■ Task item ■
Go through the data and report each line that holds the string "predictions".

[Saved entries]
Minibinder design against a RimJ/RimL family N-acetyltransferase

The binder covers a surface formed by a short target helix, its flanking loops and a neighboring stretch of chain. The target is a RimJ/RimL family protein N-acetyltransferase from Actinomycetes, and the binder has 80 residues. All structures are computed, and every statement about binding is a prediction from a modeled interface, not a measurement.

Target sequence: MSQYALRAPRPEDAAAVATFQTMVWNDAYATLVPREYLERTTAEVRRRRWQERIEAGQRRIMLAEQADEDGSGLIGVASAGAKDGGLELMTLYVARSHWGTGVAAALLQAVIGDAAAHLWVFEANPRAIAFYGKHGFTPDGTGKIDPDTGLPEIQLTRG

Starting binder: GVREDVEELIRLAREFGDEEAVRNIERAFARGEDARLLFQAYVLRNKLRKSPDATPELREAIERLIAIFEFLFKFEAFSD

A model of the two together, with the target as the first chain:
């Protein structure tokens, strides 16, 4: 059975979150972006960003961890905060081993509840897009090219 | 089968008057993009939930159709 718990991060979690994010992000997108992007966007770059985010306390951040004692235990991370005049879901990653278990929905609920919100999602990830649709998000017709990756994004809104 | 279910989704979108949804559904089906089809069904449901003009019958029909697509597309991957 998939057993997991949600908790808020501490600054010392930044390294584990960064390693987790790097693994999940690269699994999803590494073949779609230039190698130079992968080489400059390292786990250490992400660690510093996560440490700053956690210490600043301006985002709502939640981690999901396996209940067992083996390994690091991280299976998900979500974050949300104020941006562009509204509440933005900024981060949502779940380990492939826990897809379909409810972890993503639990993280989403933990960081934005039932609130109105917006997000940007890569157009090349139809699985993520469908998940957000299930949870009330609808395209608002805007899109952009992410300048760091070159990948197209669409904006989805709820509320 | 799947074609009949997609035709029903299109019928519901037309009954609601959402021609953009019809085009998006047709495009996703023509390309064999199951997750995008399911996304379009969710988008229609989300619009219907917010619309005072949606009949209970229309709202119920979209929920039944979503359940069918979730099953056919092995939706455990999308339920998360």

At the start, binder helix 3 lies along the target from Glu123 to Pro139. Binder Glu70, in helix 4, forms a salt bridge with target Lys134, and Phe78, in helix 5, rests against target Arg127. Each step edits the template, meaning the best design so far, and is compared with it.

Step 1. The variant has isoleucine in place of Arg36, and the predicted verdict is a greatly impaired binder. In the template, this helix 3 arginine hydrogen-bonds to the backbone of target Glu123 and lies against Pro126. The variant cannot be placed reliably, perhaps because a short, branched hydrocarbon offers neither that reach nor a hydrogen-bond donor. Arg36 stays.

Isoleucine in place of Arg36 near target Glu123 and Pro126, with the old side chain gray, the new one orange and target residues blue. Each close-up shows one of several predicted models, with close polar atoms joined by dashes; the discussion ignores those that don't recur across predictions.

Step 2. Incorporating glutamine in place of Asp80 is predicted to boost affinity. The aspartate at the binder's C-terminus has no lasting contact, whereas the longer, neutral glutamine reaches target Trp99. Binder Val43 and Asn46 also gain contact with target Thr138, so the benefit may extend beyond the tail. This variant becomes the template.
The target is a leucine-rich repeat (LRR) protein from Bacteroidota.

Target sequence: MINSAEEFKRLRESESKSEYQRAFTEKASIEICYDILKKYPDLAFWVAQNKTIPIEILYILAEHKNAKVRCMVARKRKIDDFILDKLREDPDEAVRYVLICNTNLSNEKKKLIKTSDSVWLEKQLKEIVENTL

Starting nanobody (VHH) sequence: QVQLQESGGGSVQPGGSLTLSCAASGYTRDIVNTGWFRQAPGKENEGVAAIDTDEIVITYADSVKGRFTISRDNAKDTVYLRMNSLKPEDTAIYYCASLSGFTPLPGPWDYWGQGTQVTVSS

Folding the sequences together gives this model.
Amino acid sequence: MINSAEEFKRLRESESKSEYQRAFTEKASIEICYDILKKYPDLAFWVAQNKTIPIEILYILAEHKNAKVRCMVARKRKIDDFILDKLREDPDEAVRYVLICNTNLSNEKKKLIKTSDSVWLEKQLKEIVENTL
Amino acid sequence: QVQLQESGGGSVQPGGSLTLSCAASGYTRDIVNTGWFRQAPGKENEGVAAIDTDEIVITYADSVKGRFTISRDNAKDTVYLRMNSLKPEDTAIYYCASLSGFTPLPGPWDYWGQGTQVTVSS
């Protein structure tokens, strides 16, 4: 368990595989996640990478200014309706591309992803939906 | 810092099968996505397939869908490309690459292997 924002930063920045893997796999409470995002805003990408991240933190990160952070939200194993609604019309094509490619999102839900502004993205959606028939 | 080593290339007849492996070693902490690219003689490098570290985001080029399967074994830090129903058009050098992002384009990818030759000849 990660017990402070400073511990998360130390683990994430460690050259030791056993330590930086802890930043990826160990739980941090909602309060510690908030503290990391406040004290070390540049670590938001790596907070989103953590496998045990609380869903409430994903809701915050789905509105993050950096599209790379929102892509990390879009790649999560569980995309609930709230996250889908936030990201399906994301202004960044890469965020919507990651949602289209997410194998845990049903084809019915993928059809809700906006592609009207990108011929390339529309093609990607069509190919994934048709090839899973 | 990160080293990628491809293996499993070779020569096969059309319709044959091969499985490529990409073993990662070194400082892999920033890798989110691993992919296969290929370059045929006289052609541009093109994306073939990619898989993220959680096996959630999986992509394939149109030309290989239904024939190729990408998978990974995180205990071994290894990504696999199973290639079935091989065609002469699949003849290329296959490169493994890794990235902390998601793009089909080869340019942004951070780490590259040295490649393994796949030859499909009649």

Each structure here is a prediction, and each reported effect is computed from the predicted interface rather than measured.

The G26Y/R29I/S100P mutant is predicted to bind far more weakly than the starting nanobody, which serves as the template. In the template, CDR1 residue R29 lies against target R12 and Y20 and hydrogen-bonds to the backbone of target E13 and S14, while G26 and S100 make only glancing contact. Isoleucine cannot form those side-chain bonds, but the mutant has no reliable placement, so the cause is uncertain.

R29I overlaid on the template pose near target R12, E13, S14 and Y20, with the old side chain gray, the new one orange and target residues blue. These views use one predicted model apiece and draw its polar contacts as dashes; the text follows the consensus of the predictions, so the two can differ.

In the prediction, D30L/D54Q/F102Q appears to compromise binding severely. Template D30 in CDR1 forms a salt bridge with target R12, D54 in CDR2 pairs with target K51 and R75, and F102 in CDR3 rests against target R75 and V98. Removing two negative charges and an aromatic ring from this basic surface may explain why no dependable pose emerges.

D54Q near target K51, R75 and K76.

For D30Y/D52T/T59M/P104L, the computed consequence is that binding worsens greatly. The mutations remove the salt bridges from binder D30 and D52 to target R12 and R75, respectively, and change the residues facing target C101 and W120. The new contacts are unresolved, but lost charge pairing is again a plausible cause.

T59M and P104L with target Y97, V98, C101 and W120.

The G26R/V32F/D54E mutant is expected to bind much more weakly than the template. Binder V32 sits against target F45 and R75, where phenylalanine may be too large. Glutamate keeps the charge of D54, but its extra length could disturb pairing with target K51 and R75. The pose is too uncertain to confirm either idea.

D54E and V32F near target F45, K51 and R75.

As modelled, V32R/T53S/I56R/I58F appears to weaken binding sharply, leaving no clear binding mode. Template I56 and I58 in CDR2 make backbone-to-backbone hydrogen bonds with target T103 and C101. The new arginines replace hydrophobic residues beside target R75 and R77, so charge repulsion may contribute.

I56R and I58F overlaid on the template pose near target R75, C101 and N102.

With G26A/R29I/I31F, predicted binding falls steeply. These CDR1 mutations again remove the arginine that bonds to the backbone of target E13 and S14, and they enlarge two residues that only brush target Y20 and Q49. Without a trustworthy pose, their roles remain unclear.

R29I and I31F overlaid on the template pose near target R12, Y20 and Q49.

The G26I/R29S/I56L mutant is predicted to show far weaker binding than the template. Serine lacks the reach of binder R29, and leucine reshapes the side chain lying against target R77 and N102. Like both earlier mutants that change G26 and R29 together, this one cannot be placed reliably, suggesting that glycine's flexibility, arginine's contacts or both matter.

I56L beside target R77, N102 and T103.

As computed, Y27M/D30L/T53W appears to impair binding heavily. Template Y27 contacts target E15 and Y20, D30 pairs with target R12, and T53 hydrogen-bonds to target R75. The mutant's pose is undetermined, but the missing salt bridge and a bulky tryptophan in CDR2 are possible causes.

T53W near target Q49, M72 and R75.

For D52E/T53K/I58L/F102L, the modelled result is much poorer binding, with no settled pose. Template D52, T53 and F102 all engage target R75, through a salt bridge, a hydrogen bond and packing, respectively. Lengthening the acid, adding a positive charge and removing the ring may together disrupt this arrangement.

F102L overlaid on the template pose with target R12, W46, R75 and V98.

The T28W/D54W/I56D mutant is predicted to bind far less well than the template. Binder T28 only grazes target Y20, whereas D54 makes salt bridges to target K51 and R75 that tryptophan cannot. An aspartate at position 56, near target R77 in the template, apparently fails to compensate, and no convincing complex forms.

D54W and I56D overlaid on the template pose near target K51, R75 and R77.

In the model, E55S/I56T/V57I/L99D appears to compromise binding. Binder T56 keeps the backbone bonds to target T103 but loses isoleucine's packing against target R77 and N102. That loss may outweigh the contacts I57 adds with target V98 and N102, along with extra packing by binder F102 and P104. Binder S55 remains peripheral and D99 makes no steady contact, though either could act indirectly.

■ Answer area ■
Isoleucine in place of Arg36 near target Glu123 and Pro126, with the old side chain gray, the new one orange and target residues blue. Each close-up shows one of several predicted models, with close polar atoms joined by dashes; the discussion ignores those that don't recur across predictions.
R29I overlaid on the template pose near target R12, E13, S14 and Y20, with the old side chain gray, the new one orange and target residues blue. These views use one predicted model apiece and draw its polar contacts as dashes; the text follows the consensus of the predictions, so the two can differ.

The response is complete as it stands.